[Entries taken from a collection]
╔══
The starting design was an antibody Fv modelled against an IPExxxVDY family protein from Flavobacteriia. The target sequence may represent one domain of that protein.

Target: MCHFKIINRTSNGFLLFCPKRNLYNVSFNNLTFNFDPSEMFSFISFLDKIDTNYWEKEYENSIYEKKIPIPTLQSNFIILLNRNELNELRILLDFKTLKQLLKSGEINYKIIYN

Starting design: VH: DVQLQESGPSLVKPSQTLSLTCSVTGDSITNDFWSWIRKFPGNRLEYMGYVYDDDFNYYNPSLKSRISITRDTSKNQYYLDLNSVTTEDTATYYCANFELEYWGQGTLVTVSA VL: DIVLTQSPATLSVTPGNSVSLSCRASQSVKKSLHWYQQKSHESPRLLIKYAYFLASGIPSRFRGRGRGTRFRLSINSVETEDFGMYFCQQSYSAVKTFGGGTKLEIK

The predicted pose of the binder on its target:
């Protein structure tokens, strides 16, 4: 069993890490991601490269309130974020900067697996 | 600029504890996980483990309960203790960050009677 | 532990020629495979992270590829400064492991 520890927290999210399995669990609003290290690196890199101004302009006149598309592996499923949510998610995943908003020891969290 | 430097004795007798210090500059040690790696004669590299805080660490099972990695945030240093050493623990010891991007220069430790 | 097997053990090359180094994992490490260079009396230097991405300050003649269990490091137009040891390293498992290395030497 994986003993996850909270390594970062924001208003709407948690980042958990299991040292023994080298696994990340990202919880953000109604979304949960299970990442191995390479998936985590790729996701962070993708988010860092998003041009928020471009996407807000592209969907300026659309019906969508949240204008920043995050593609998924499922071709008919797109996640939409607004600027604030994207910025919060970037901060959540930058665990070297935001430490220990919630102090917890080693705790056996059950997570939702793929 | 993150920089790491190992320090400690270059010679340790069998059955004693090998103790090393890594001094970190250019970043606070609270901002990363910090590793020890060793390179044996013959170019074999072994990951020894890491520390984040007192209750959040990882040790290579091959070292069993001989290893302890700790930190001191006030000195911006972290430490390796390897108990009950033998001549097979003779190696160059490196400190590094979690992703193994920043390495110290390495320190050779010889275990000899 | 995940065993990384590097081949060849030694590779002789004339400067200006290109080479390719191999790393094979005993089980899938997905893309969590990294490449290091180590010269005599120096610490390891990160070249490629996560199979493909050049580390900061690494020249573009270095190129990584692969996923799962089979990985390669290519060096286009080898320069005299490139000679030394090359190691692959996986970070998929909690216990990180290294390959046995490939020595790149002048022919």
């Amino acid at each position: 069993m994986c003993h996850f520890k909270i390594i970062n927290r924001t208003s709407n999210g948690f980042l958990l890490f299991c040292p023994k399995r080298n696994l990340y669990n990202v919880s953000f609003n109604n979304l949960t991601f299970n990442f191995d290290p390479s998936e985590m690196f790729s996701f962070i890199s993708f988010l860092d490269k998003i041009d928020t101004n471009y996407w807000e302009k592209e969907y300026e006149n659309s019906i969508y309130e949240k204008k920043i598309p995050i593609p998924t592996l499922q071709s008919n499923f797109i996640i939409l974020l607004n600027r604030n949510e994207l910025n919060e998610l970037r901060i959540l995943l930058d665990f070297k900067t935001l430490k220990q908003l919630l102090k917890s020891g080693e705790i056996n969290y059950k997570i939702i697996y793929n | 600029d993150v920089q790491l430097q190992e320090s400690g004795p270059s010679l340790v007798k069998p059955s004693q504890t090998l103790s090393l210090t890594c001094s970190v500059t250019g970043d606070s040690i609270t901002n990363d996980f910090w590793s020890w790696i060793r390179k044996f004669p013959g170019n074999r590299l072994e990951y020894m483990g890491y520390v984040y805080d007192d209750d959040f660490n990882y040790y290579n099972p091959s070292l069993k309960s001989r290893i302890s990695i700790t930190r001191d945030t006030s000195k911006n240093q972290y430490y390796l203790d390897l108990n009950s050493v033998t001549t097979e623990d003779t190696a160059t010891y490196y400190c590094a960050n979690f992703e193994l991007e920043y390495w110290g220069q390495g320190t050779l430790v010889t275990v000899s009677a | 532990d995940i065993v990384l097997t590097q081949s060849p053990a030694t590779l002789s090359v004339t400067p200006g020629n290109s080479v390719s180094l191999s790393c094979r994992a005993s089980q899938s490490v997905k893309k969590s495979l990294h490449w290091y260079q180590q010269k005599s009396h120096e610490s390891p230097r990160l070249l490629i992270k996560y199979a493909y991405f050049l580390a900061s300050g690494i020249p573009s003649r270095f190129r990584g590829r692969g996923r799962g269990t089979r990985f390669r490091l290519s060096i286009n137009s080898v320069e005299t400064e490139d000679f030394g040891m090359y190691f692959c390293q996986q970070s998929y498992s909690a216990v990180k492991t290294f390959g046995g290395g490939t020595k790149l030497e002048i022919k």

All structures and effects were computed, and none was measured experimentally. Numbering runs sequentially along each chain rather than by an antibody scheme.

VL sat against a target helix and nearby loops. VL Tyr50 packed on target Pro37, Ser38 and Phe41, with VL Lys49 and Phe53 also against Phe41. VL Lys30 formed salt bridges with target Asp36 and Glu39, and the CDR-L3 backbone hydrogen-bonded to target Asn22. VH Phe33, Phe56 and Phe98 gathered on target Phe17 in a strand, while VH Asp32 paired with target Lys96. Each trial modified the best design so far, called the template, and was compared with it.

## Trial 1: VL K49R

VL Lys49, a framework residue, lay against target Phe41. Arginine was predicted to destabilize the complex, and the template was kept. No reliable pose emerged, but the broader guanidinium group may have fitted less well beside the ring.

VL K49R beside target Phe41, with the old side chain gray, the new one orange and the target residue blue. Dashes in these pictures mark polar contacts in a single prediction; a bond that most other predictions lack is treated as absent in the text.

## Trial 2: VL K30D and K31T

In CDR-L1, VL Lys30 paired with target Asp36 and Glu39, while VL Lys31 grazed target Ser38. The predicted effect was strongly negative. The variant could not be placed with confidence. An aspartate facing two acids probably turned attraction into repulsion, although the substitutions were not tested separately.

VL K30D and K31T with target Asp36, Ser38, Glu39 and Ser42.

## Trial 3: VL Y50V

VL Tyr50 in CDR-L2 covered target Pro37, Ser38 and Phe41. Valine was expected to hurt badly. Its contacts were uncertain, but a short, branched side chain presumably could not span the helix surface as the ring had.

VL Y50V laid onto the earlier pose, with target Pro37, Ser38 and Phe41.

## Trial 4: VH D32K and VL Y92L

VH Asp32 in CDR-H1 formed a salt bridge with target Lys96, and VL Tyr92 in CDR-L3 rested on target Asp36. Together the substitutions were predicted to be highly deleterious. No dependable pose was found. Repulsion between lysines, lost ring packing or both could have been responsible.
╚══
╔══
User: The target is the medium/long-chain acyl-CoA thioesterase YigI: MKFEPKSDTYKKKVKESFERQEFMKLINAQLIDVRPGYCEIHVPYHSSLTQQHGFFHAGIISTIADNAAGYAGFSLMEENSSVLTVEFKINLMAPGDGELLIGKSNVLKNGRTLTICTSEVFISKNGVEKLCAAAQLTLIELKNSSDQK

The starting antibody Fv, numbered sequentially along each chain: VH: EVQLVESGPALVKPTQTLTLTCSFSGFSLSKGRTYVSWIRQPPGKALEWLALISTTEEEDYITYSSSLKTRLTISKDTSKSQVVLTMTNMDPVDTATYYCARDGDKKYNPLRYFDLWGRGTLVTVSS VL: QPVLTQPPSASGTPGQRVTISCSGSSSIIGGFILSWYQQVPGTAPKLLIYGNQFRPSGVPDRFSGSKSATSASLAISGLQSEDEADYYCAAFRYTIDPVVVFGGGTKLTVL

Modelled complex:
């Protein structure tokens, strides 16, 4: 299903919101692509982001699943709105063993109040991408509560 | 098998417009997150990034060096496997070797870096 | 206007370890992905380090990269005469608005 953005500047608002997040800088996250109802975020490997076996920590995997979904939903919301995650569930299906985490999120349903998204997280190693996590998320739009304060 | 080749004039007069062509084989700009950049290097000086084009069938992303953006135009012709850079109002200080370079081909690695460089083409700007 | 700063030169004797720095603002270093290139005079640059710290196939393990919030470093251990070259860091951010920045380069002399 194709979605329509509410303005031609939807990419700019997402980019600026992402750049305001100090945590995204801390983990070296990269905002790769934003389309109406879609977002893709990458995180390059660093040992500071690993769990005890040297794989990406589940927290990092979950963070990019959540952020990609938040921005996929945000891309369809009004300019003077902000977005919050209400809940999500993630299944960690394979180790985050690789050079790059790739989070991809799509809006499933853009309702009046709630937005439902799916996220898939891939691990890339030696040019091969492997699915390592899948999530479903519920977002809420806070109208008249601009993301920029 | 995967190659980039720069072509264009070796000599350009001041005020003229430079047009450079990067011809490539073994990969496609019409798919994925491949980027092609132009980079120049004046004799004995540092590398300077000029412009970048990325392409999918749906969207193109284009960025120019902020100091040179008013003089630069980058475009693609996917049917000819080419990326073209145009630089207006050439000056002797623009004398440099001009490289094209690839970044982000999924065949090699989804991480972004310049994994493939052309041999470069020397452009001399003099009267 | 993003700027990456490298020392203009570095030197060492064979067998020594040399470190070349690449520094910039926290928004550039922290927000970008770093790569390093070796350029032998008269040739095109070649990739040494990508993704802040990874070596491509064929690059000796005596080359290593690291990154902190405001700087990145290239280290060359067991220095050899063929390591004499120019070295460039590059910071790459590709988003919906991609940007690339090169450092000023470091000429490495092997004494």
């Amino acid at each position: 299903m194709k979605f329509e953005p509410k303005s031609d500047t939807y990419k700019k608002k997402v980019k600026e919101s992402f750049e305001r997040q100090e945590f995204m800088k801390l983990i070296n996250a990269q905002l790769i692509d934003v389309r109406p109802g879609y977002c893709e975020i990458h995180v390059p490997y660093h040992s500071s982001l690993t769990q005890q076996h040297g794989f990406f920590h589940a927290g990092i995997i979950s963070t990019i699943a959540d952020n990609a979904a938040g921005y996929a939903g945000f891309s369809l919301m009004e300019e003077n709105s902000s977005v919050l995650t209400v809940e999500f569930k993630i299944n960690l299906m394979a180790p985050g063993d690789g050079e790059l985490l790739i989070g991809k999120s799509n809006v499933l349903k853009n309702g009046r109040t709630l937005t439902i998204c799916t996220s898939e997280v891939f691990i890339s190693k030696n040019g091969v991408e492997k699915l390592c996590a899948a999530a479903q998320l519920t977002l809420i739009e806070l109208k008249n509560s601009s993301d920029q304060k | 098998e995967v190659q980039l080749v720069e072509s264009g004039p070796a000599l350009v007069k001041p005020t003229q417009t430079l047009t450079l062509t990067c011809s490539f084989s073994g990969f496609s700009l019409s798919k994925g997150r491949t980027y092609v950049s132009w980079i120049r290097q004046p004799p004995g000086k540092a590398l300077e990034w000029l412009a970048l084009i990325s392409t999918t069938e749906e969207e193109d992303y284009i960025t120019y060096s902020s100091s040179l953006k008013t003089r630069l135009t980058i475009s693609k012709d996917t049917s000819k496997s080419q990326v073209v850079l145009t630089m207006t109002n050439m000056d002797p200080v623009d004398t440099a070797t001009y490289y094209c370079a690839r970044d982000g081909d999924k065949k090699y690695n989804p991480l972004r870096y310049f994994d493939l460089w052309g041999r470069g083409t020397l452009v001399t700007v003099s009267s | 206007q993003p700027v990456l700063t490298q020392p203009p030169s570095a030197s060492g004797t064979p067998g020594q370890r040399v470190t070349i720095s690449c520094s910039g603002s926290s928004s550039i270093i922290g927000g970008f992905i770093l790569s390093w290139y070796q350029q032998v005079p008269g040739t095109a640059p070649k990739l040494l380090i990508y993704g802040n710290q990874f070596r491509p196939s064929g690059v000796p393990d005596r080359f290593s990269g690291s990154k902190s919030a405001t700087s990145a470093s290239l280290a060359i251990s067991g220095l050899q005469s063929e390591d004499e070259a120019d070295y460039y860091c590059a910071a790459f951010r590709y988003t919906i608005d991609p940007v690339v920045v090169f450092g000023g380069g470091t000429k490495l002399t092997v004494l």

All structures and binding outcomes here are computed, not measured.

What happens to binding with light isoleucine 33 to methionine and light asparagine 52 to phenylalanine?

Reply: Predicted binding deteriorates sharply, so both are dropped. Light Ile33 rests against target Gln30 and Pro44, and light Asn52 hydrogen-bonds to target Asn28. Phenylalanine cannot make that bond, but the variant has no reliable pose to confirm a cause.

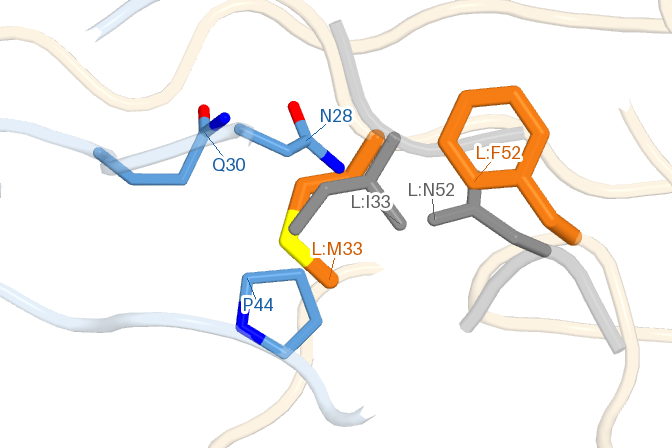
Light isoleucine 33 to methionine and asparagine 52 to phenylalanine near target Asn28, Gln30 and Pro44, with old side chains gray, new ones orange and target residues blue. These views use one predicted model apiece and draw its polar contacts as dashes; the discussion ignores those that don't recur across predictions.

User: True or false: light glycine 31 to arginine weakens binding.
╚══
## What to do
Please transcribe only the lines in the records above running from the line that has "The starting design" through the line that has "The predicted pose", both included, exactly as they appear.

## Answer for the task
The starting design was an antibody Fv modelled against an IPExxxVDY family protein from Flavobacteriia. The target sequence may represent one domain of that protein.

Target: MCHFKIINRTSNGFLLFCPKRNLYNVSFNNLTFNFDPSEMFSFISFLDKIDTNYWEKEYENSIYEKKIPIPTLQSNFIILLNRNELNELRILLDFKTLKQLLKSGEINYKIIYN

Starting design: VH: DVQLQESGPSLVKPSQTLSLTCSVTGDSITNDFWSWIRKFPGNRLEYMGYVYDDDFNYYNPSLKSRISITRDTSKNQYYLDLNSVTTEDTATYYCANFELEYWGQGTLVTVSA VL: DIVLTQSPATLSVTPGNSVSLSCRASQSVKKSLHWYQQKSHESPRLLIKYAYFLASGIPSRFRGRGRGTRFRLSINSVETEDFGMYFCQQSYSAVKTFGGGTKLEIK

The predicted pose of the binder on its target:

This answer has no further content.